Aktivitas mereka membuat media tak bisa berpaling memberitakan sehingga kelompok ini begitu terkenal, apalagi kemudian ditemukan jejaring yang disebut punya hubungan atau memang satuan kecil Isis di berbagai negara termasuk Indonesia.

Keberadaan organisasi Islam seperti Jamiah Islamiah dan JAT serta beberapa lagi yang sering dikaitkan berhubungan dengan faham jihat, membuat para anggota ditangkap.

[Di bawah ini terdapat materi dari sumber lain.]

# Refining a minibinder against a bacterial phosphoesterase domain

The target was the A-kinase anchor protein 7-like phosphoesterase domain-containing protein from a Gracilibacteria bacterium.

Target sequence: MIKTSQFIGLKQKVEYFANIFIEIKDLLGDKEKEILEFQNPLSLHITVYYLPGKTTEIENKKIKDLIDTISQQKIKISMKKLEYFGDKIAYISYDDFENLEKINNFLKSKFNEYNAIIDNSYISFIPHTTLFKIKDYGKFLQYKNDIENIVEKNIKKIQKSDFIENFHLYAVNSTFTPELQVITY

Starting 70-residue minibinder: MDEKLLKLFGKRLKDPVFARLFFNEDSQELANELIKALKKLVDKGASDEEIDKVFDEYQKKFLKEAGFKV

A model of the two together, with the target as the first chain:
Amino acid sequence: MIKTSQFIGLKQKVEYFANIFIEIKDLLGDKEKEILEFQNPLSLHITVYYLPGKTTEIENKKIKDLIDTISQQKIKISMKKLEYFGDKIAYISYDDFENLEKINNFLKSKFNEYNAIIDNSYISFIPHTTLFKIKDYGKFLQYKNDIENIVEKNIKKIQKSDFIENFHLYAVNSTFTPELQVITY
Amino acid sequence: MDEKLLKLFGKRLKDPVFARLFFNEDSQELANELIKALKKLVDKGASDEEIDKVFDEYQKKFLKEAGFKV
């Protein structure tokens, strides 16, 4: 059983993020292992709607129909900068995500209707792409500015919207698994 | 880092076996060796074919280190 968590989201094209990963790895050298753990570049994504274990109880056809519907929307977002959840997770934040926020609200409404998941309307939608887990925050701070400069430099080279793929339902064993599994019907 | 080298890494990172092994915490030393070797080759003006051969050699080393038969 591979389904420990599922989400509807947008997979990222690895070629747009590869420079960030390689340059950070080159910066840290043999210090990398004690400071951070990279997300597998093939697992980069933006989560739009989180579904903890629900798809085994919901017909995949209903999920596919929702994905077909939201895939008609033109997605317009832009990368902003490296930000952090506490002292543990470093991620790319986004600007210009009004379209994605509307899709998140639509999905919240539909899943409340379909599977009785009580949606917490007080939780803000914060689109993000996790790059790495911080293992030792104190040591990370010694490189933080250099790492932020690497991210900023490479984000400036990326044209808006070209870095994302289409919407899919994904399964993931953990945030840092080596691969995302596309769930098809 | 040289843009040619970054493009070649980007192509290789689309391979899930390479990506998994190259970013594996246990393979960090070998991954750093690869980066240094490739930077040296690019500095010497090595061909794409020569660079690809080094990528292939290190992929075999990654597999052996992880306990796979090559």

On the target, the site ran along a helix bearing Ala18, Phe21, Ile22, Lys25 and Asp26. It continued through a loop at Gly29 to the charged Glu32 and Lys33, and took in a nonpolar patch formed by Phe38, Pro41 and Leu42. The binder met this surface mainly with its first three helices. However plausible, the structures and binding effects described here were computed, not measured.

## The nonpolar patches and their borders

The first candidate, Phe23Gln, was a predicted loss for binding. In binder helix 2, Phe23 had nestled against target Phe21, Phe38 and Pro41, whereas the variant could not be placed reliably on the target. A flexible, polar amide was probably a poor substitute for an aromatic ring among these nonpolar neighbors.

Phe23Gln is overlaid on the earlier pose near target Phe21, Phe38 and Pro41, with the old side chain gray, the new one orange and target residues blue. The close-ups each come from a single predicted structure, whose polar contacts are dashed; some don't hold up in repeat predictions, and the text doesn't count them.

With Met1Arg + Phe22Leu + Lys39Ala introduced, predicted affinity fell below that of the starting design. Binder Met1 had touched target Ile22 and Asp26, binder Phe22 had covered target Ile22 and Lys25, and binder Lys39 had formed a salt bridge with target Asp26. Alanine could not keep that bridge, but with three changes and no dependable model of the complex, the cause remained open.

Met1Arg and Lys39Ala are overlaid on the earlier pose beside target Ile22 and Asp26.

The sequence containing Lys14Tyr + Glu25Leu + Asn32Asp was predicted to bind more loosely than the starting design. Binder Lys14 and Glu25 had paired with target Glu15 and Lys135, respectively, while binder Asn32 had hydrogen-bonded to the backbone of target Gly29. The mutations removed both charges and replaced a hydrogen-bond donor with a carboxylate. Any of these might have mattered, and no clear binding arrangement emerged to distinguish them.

Muncul lain lagi,  Gafatar, organisasi yang semula bernama Millata Abraham  merekrut anggeta dengan berbagai model itu. Setahun lalu MUI Aceh menfatwakan mereka sesat, tahun 2015 pemerintah Indonesia juga menyebutkan aliran mereka melenceng.

Tentunya semua orang tidak bisa melihat sama semua organisasi Islam, dengan ditemukan beberapa organisasi menganut faham jihat radikal. Sudah pasti organisasi Islam lain punya pendapat berbeda dalam memperjuangkan kehidupan terbaik di dunia dan akhirat.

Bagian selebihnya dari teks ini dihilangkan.